My career in marketing started at an ad agency called NW Ayer that created some of the most iconic ad campaigns including “A Diamond is Forever” (DeBeers); “Reach and touch someone” (AT&T) and the ever powerful “Be all you can be” for the Army.
These formative years imprinted on my mind and heart that great advertising is advertising that makes Human Contact – the guiding principle of the agency. This principle meant we were motivated to always do right by our clients. It meant we had to ensure that the media and the message were synergistic – not combative. Mostly though it meant that we were driven to create advertising that touched real people in their everyday lives.
Twenty years on and I had moved to the client side – AT&T, Lucent Tech, CA, Bell Labs among other firms.
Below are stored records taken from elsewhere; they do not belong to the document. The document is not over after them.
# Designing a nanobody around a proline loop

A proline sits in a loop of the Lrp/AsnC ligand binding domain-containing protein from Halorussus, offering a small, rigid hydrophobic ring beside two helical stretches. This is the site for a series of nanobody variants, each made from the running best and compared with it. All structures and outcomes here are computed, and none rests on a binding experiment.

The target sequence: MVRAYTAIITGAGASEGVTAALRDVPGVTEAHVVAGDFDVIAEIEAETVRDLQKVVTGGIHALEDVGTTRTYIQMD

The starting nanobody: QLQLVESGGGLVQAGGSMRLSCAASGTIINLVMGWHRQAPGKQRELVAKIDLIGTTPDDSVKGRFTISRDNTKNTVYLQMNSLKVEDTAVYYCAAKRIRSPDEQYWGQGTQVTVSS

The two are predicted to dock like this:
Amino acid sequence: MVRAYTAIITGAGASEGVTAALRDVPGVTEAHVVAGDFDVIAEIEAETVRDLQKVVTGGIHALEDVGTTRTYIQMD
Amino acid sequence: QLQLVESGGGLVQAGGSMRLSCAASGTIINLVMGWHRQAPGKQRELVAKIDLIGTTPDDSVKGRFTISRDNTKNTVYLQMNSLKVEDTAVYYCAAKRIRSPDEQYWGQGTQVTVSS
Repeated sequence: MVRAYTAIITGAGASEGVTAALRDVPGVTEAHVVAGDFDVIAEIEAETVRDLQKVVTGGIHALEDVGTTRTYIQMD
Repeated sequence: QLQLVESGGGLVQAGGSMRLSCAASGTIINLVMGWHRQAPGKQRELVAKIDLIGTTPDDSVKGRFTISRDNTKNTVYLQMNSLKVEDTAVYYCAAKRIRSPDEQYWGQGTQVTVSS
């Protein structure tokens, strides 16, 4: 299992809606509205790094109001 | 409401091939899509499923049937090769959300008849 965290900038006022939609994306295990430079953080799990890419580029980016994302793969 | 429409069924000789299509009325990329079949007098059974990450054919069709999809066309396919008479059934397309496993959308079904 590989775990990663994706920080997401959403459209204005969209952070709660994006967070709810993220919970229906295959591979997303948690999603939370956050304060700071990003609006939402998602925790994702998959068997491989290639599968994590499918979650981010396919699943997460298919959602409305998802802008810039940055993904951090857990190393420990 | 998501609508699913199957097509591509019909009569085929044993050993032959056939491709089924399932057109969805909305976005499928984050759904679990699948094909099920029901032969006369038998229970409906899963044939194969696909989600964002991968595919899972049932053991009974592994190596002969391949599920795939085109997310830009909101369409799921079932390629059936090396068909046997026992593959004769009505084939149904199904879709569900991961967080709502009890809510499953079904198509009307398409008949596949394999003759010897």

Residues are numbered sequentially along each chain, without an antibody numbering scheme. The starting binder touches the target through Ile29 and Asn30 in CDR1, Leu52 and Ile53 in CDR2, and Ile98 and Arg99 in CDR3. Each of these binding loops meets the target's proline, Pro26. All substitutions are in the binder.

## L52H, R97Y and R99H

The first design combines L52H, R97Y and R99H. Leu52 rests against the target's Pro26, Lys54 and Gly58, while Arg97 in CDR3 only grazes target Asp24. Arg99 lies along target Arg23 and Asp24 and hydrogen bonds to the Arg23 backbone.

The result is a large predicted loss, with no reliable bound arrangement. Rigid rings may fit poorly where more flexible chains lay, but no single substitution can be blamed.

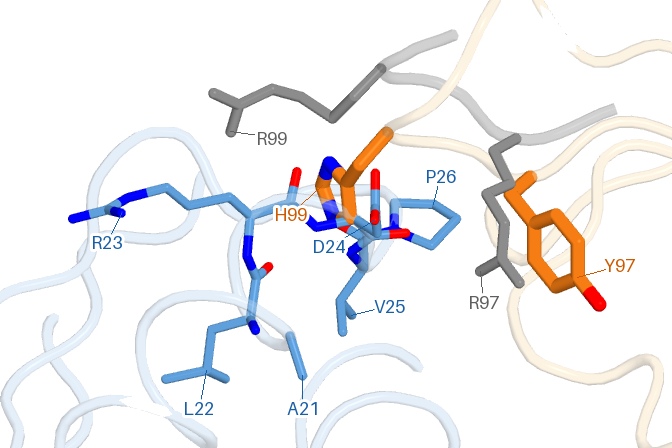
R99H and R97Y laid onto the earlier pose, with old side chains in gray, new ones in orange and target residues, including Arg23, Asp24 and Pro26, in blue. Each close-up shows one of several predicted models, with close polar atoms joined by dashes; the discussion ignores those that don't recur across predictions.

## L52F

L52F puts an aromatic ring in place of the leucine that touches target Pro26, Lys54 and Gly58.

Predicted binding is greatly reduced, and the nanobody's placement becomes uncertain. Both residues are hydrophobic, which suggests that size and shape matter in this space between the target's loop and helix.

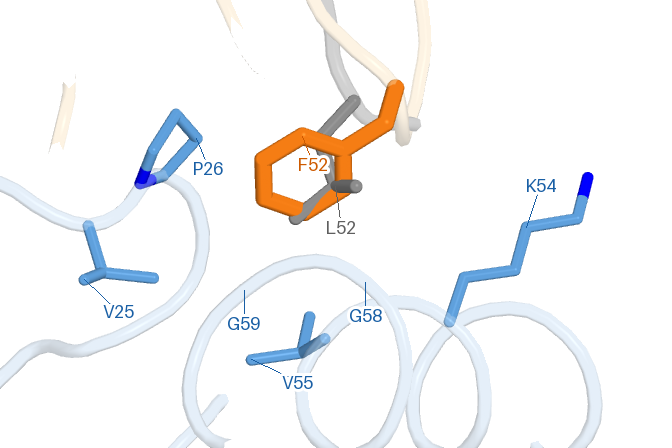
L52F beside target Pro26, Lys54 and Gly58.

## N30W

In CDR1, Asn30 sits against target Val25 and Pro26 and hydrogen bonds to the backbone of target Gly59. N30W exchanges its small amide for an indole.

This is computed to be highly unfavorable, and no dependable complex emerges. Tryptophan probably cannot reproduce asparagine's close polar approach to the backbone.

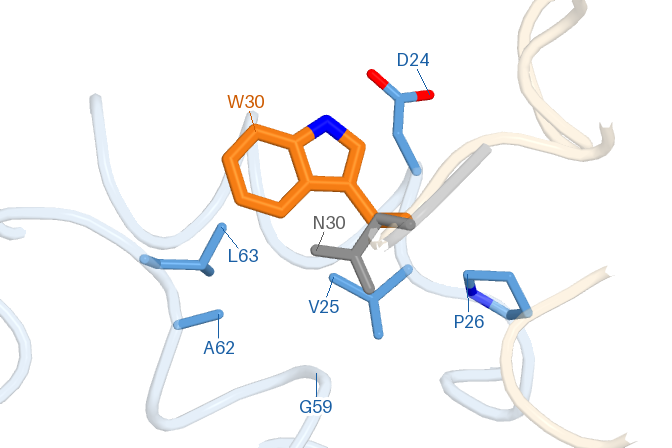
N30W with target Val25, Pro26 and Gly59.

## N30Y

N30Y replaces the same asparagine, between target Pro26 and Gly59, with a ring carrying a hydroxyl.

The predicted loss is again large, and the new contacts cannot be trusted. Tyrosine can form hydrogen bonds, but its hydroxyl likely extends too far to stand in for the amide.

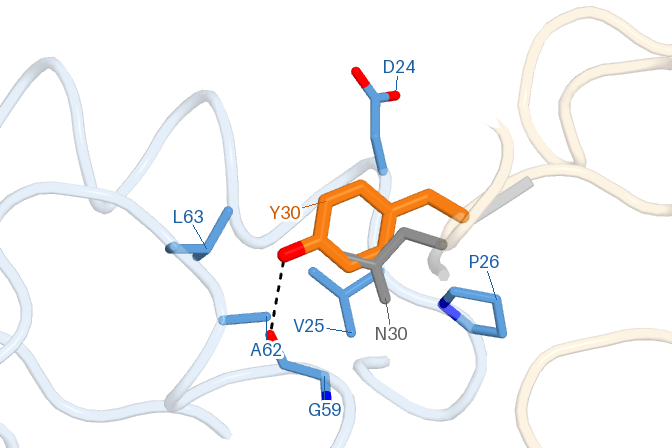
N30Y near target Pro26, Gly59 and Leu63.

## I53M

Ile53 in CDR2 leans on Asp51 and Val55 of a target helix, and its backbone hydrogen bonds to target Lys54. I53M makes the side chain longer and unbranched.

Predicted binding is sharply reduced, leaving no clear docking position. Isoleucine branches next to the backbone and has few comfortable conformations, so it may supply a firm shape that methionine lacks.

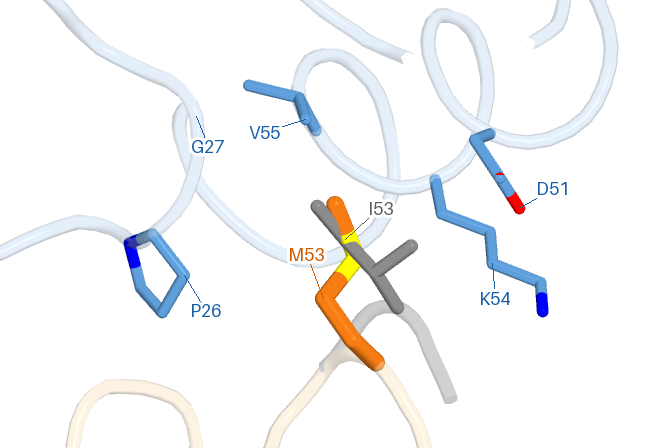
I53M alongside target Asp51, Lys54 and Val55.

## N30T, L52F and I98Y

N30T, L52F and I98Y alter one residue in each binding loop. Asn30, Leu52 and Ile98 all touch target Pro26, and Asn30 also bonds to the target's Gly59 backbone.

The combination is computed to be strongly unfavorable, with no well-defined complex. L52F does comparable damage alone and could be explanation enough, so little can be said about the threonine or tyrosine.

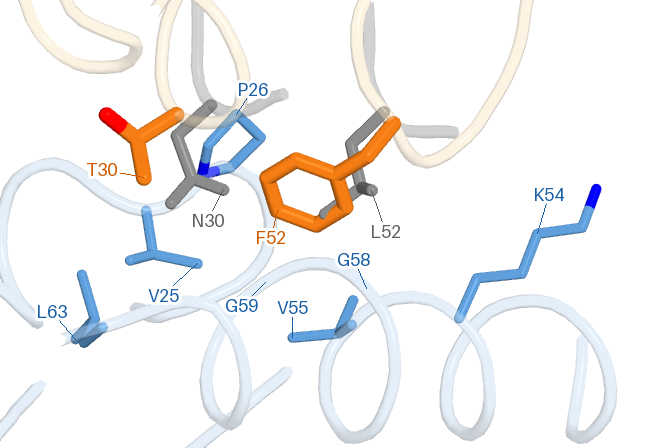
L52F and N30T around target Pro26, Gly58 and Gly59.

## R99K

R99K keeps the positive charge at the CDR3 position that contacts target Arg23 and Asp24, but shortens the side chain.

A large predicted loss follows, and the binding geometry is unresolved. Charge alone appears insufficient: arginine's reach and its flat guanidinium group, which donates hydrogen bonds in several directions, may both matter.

I got to work with many many agencies and saw many models ranging from “ala carte” to “full service.” But irrespective of the agency, my main criteria for hiring and/or firing an agency all hinged on whether I trusted the agency to do right by us; to utilize the right tech; to create campaigns that connected with real people and to have a clear process that could improve our results with consistency.
Today, agencies have squandered their “trust” credentials because they did not lead the evolution of marketing technology or even evaluate it with authority. Instead, they abandoned their clients and their aching need to have some adults in the room to moderate the enthusiasm of adtech guys who promised them the world. Worse, after it was clear that the tech guys were walking away with the show, these agency holding groups tried to shore up their “creds” by buying tech firms at crazy high valuations with questionable real value to clients.
This is when I turned from agency advocate to one mad woman. I was mad that agencies allowed the industry to be taken over the ad tech guys. I was angry that agencies were underpowered to advise clients well on how they organize their marketing architecture to help them make their ad budgets accountable. But what was simply unacceptable is that agency holding companies burdened their agencies to use their newly acquired technology – irrespective of whether or not the tech served the client well. The core agency value of doing right by clients was shoved aside in pursuit of profits.
The solution for me was clear. Leverage my deep agency experience, brand experience, and tech knowledge to create a wholly new agency holding company with an entirely different DNA – who we serve, what we offer and how we make money.
We call it The Trust Web. This represents a new technological agency/ agent holding company that will thrive by serving both advertisers and consumers with new avenues for making connections that count.